Говорят, и в других деревнях народ за ними поднимается.

На общем собрании восставших создан Главный революционный штаб Алтайского округа. Командующим назначен Кондратий Никифорович Брусенцев, начальником штаба — Фёдор Иванович Архипов…

Повесть о партизане Громове i_018.jpg

Г. Ивкин — руководитель Зиминской подпольной организации.

Зиминская подпольная организация была самой крупной, объединяла около двадцати сёл. Руководили ею питерский рабочий большевик Гавриил Ивкин и учитель Фёдор Архипов. Они не только сумели сколотить крепкое партийное ядро, но и установить связи с большевистским подпольем Барнаула, Бийска, Камня и Змеиногорска. Данилов знал также, что уже к маю этого года у них было создано и скрывалось в степи три отряда: первый — из крестьян села Зимино, второй — из рабочих Легостаевской паровой мельницы и третий — из крестьян Боровского подрайона.

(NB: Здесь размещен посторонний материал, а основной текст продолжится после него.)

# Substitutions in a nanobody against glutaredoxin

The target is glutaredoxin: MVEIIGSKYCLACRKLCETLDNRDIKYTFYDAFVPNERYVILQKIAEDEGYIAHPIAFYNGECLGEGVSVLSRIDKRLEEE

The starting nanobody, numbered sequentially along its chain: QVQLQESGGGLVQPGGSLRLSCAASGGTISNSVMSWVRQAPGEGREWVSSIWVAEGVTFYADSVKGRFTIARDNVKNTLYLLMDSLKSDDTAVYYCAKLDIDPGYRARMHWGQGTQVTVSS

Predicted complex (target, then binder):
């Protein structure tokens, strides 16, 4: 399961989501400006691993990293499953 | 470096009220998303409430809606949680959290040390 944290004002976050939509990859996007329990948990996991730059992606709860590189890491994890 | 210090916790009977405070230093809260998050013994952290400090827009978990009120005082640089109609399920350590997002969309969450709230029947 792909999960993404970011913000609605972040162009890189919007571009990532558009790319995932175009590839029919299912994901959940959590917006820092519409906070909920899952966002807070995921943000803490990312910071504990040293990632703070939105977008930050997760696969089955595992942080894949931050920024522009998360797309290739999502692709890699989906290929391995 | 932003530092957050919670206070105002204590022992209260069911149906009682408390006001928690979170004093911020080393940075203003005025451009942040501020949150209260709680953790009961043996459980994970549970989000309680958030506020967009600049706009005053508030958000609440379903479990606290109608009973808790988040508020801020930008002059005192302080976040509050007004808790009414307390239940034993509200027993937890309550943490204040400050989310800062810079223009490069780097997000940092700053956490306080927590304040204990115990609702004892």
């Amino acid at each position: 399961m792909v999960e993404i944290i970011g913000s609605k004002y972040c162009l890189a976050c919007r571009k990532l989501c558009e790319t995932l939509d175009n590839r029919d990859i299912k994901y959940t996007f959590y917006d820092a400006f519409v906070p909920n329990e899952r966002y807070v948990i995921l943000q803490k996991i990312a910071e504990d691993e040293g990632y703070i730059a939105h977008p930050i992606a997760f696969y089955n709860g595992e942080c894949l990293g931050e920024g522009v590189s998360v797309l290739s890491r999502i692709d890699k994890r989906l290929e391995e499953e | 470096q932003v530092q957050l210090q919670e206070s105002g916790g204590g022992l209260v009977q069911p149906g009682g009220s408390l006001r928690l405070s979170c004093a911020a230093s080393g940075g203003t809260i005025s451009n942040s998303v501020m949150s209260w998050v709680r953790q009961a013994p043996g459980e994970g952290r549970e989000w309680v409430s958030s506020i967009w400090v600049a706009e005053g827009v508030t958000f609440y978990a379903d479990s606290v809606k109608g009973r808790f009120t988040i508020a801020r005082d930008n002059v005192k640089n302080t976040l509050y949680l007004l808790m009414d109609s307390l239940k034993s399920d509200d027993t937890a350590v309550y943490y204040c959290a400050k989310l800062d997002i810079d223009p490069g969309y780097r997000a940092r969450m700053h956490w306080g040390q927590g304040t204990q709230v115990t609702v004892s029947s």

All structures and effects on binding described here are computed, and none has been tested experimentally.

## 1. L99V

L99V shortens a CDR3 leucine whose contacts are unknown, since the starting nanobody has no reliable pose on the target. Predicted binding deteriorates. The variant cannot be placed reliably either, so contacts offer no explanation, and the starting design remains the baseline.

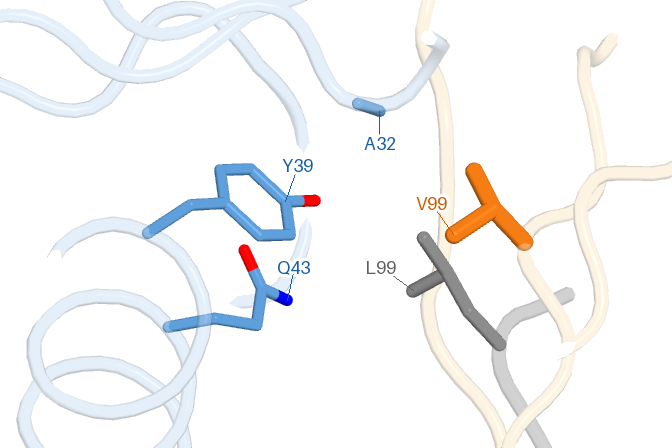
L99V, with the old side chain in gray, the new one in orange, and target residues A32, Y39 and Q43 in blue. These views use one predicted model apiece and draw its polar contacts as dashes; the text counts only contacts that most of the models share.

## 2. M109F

Усть-мосихинцы давно уже держали связь с зиминцами и ещё раньше договорились выступать против колчаковцев вместе.

— Ждать и нам больше нечего, — проговорил Данилов. — Так, Петро?

Повесть о партизане Громове i_019.jpg

К. Н. БРУСЕНЦЕВ — командир зиминских партизан.

— Так! — ответил Дочкин.

Один за другим начали входить в избушку подпольщики. Когда все были в сборе, Данилов спросил:

— Слыхали о зиминцах?.. Восстали они. И в других деревнях на партизанскую войну народ поднимается. На совещании подпольщиков, с которого я на днях вернулся, решили начать массовое восстание. Медлить больше нельзя. Все ли готовы к выступлению?

— Готовы! — враз ответили подпольщики.

— А раз готовы, надо подумать, с чего начать?

— Чего думать, — баском прогудел Андрей Полушин, — завтра базарный день. Там и начать.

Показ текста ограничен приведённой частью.